— What you have to do —
What's needed is the listing below, repeated word for word with no pictures.

— Given records —

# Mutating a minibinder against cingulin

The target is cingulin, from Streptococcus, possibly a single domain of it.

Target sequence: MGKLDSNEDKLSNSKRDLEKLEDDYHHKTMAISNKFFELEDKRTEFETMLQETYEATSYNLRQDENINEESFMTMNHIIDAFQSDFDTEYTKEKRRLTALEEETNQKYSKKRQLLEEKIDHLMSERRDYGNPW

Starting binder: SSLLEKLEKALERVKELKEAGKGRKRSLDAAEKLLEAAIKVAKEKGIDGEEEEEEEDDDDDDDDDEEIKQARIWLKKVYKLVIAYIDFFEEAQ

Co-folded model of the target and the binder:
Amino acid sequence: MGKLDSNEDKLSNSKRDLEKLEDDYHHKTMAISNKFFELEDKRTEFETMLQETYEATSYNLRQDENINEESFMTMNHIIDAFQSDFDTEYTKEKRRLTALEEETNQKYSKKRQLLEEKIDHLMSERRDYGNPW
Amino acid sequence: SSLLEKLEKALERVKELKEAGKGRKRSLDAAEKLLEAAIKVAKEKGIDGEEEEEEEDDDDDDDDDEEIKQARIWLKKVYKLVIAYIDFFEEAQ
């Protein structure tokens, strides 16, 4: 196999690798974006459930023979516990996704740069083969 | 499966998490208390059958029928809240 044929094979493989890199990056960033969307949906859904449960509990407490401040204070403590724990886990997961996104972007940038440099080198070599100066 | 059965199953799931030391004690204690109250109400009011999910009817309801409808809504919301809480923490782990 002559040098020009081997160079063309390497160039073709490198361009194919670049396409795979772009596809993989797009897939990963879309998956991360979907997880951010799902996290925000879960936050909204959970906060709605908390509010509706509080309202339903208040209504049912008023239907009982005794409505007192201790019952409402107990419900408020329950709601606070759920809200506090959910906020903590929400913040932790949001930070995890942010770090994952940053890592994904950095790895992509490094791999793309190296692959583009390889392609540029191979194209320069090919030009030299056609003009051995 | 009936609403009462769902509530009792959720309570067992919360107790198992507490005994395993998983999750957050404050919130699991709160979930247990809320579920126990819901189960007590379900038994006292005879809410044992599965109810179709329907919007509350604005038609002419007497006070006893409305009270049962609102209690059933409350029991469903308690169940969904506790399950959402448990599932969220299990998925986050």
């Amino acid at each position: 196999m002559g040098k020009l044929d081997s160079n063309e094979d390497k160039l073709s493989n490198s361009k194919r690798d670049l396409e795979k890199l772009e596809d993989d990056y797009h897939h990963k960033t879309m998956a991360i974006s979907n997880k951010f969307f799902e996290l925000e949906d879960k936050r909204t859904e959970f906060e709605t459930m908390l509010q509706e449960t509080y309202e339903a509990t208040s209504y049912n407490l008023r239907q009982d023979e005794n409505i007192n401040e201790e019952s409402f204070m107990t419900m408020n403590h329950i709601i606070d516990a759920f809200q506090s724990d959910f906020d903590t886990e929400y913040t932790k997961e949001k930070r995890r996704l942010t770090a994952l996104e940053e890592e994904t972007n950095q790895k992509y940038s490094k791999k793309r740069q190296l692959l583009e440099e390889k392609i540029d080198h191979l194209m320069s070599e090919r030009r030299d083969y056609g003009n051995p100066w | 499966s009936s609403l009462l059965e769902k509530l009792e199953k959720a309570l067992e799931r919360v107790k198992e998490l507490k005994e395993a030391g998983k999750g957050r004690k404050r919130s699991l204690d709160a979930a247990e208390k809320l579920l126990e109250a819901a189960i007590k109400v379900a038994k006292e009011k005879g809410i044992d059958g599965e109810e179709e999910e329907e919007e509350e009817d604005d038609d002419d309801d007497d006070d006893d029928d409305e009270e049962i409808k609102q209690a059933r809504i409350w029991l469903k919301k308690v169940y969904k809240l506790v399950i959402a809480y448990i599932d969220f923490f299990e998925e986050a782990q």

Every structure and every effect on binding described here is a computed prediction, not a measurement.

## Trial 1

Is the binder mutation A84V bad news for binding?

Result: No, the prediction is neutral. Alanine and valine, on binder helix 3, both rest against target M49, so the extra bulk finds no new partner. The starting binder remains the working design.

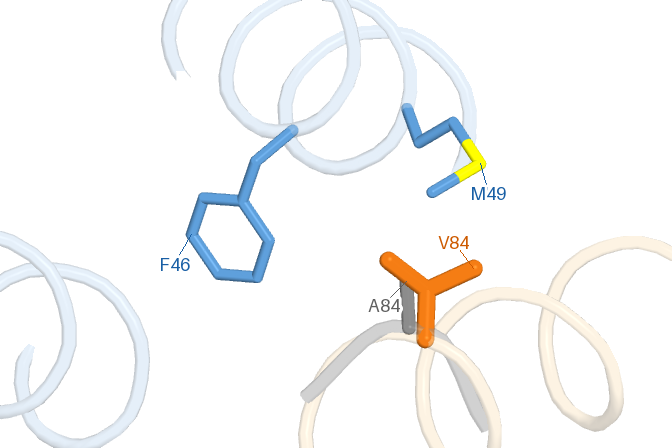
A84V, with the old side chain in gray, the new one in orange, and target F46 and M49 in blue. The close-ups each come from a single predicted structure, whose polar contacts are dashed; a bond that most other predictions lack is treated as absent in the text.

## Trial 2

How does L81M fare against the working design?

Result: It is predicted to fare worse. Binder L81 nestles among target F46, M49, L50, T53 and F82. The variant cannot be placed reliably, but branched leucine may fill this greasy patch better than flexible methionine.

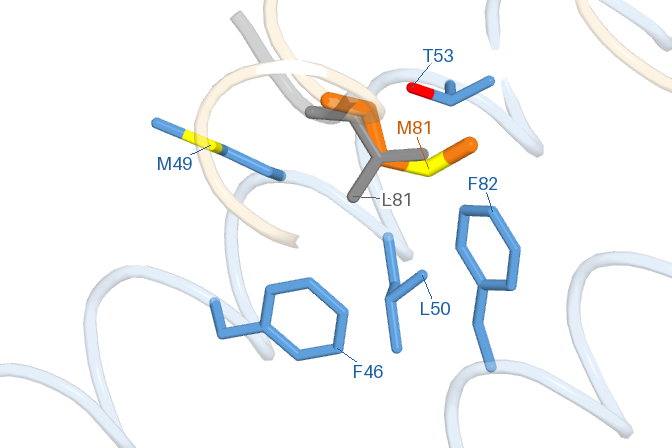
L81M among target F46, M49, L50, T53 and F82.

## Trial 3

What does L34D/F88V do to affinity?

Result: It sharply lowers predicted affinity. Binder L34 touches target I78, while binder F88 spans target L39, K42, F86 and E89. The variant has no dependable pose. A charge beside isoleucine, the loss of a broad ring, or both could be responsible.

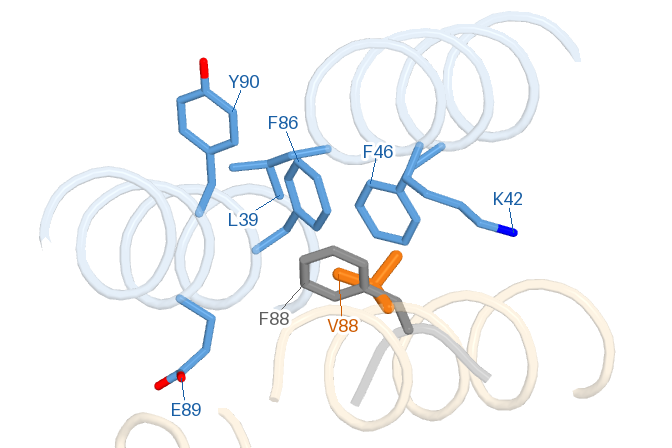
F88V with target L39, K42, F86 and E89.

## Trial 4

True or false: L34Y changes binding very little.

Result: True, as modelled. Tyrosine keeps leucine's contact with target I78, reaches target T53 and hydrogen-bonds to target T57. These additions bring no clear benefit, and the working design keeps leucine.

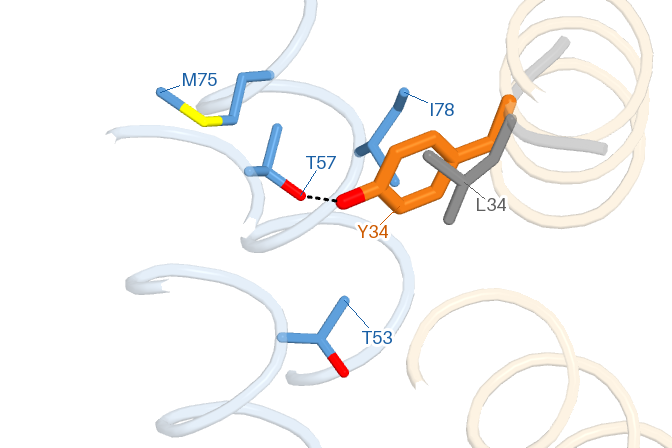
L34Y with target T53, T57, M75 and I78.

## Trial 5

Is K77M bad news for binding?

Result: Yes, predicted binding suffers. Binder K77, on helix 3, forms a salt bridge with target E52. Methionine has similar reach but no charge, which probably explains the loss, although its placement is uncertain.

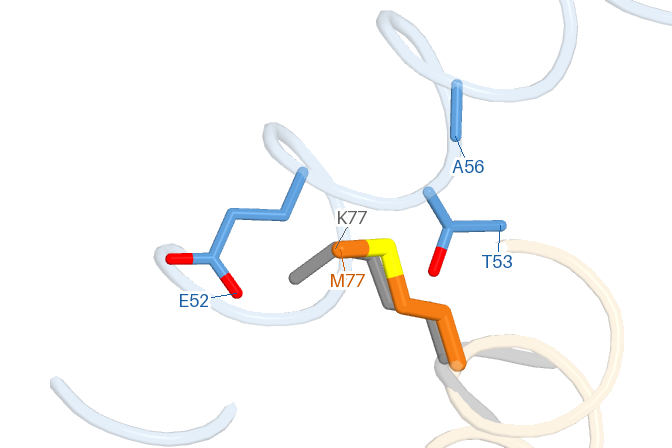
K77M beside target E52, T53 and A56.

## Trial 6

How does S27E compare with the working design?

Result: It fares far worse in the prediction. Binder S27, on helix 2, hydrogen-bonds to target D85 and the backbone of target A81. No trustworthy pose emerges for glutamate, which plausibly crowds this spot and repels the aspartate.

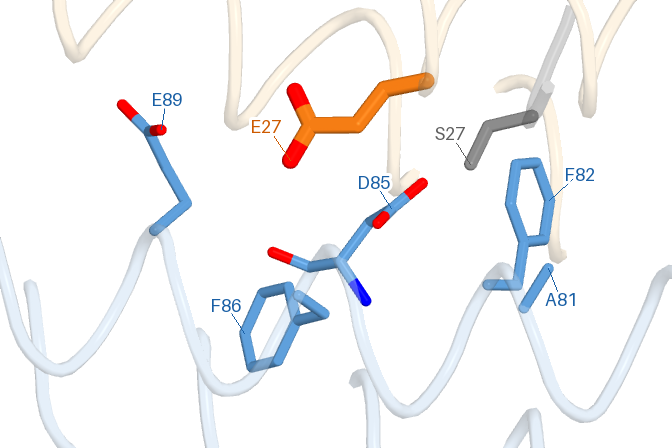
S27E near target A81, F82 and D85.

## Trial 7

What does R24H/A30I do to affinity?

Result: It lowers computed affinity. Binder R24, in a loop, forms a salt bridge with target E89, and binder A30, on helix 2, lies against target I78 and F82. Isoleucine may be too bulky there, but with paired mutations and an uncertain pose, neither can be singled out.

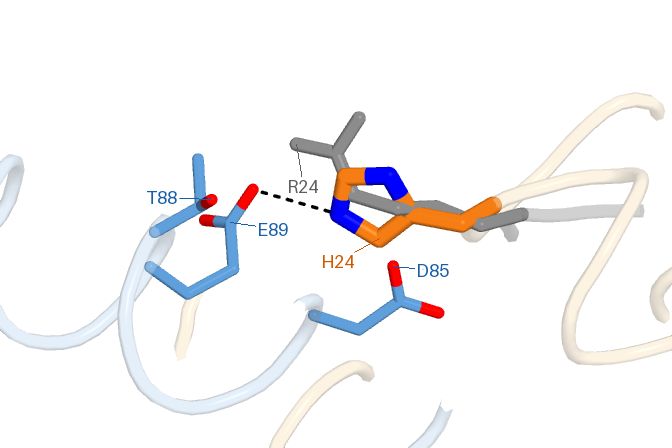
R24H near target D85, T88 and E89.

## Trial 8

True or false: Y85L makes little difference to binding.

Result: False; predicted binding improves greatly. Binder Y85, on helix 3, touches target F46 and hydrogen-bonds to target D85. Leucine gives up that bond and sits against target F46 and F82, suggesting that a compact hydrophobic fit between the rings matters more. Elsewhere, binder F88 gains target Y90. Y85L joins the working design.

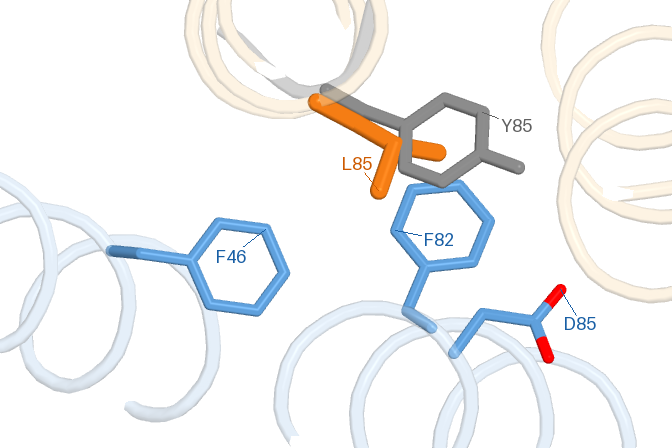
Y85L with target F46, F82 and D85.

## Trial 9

— Exercise output —
# Mutating a minibinder against cingulin

The target is cingulin, from Streptococcus, possibly a single domain of it.

Target sequence: MGKLDSNEDKLSNSKRDLEKLEDDYHHKTMAISNKFFELEDKRTEFETMLQETYEATSYNLRQDENINEESFMTMNHIIDAFQSDFDTEYTKEKRRLTALEEETNQKYSKKRQLLEEKIDHLMSERRDYGNPW

Starting binder: SSLLEKLEKALERVKELKEAGKGRKRSLDAAEKLLEAAIKVAKEKGIDGEEEEEEEDDDDDDDDDEEIKQARIWLKKVYKLVIAYIDFFEEAQ

Co-folded model of the target and the binder:
Amino acid sequence: MGKLDSNEDKLSNSKRDLEKLEDDYHHKTMAISNKFFELEDKRTEFETMLQETYEATSYNLRQDENINEESFMTMNHIIDAFQSDFDTEYTKEKRRLTALEEETNQKYSKKRQLLEEKIDHLMSERRDYGNPW
Amino acid sequence: SSLLEKLEKALERVKELKEAGKGRKRSLDAAEKLLEAAIKVAKEKGIDGEEEEEEEDDDDDDDDDEEIKQARIWLKKVYKLVIAYIDFFEEAQ
């Protein structure tokens, strides 16, 4: 196999690798974006459930023979516990996704740069083969 | 499966998490208390059958029928809240 044929094979493989890199990056960033969307949906859904449960509990407490401040204070403590724990886990997961996104972007940038440099080198070599100066 | 059965199953799931030391004690204690109250109400009011999910009817309801409808809504919301809480923490782990 002559040098020009081997160079063309390497160039073709490198361009194919670049396409795979772009596809993989797009897939990963879309998956991360979907997880951010799902996290925000879960936050909204959970906060709605908390509010509706509080309202339903208040209504049912008023239907009982005794409505007192201790019952409402107990419900408020329950709601606070759920809200506090959910906020903590929400913040932790949001930070995890942010770090994952940053890592994904950095790895992509490094791999793309190296692959583009390889392609540029191979194209320069090919030009030299056609003009051995 | 009936609403009462769902509530009792959720309570067992919360107790198992507490005994395993998983999750957050404050919130699991709160979930247990809320579920126990819901189960007590379900038994006292005879809410044992599965109810179709329907919007509350604005038609002419007497006070006893409305009270049962609102209690059933409350029991469903308690169940969904506790399950959402448990599932969220299990998925986050």
């Amino acid at each position: 196999m002559g040098k020009l044929d081997s160079n063309e094979d390497k160039l073709s493989n490198s361009k194919r690798d670049l396409e795979k890199l772009e596809d993989d990056y797009h897939h990963k960033t879309m998956a991360i974006s979907n997880k951010f969307f799902e996290l925000e949906d879960k936050r909204t859904e959970f906060e709605t459930m908390l509010q509706e449960t509080y309202e339903a509990t208040s209504y049912n407490l008023r239907q009982d023979e005794n409505i007192n401040e201790e019952s409402f204070m107990t419900m408020n403590h329950i709601i606070d516990a759920f809200q506090s724990d959910f906020d903590t886990e929400y913040t932790k997961e949001k930070r995890r996704l942010t770090a994952l996104e940053e890592e994904t972007n950095q790895k992509y940038s490094k791999k793309r740069q190296l692959l583009e440099e390889k392609i540029d080198h191979l194209m320069s070599e090919r030009r030299d083969y056609g003009n051995p100066w | 499966s009936s609403l009462l059965e769902k509530l009792e199953k959720a309570l067992e799931r919360v107790k198992e998490l507490k005994e395993a030391g998983k999750g957050r004690k404050r919130s699991l204690d709160a979930a247990e208390k809320l579920l126990e109250a819901a189960i007590k109400v379900a038994k006292e009011k005879g809410i044992d059958g599965e109810e179709e999910e329907e919007e509350e009817d604005d038609d002419d309801d007497d006070d006893d029928d409305e009270e049962i409808k609102q209690a059933r809504i409350w029991l469903k919301k308690v169940y969904k809240l506790v399950i959402a809480y448990i599932d969220f923490f299990e998925e986050a782990q």

Every structure and every effect on binding described here is a computed prediction, not a measurement.

## Trial 1

Is the binder mutation A84V bad news for binding?

Result: No, the prediction is neutral. Alanine and valine, on binder helix 3, both rest against target M49, so the extra bulk finds no new partner. The starting binder remains the working design.

A84V, with the old side chain in gray, the new one in orange, and target F46 and M49 in blue. The close-ups each come from a single predicted structure, whose polar contacts are dashed; a bond that most other predictions lack is treated as absent in the text.

## Trial 2

How does L81M fare against the working design?

Result: It is predicted to fare worse. Binder L81 nestles among target F46, M49, L50, T53 and F82. The variant cannot be placed reliably, but branched leucine may fill this greasy patch better than flexible methionine.

L81M among target F46, M49, L50, T53 and F82.

## Trial 3

What does L34D/F88V do to affinity?

Result: It sharply lowers predicted affinity. Binder L34 touches target I78, while binder F88 spans target L39, K42, F86 and E89. The variant has no dependable pose. A charge beside isoleucine, the loss of a broad ring, or both could be responsible.

F88V with target L39, K42, F86 and E89.

## Trial 4

True or false: L34Y changes binding very little.

Result: True, as modelled. Tyrosine keeps leucine's contact with target I78, reaches target T53 and hydrogen-bonds to target T57. These additions bring no clear benefit, and the working design keeps leucine.

L34Y with target T53, T57, M75 and I78.

## Trial 5

Is K77M bad news for binding?

Result: Yes, predicted binding suffers. Binder K77, on helix 3, forms a salt bridge with target E52. Methionine has similar reach but no charge, which probably explains the loss, although its placement is uncertain.

K77M beside target E52, T53 and A56.

## Trial 6

How does S27E compare with the working design?

Result: It fares far worse in the prediction. Binder S27, on helix 2, hydrogen-bonds to target D85 and the backbone of target A81. No trustworthy pose emerges for glutamate, which plausibly crowds this spot and repels the aspartate.

S27E near target A81, F82 and D85.

## Trial 7

What does R24H/A30I do to affinity?

Result: It lowers computed affinity. Binder R24, in a loop, forms a salt bridge with target E89, and binder A30, on helix 2, lies against target I78 and F82. Isoleucine may be too bulky there, but with paired mutations and an uncertain pose, neither can be singled out.

R24H near target D85, T88 and E89.

## Trial 8

True or false: Y85L makes little difference to binding.

Result: False; predicted binding improves greatly. Binder Y85, on helix 3, touches target F46 and hydrogen-bonds to target D85. Leucine gives up that bond and sits against target F46 and F82, suggesting that a compact hydrophobic fit between the rings matters more. Elsewhere, binder F88 gains target Y90. Y85L joins the working design.

Y85L with target F46, F82 and D85.

## Trial 9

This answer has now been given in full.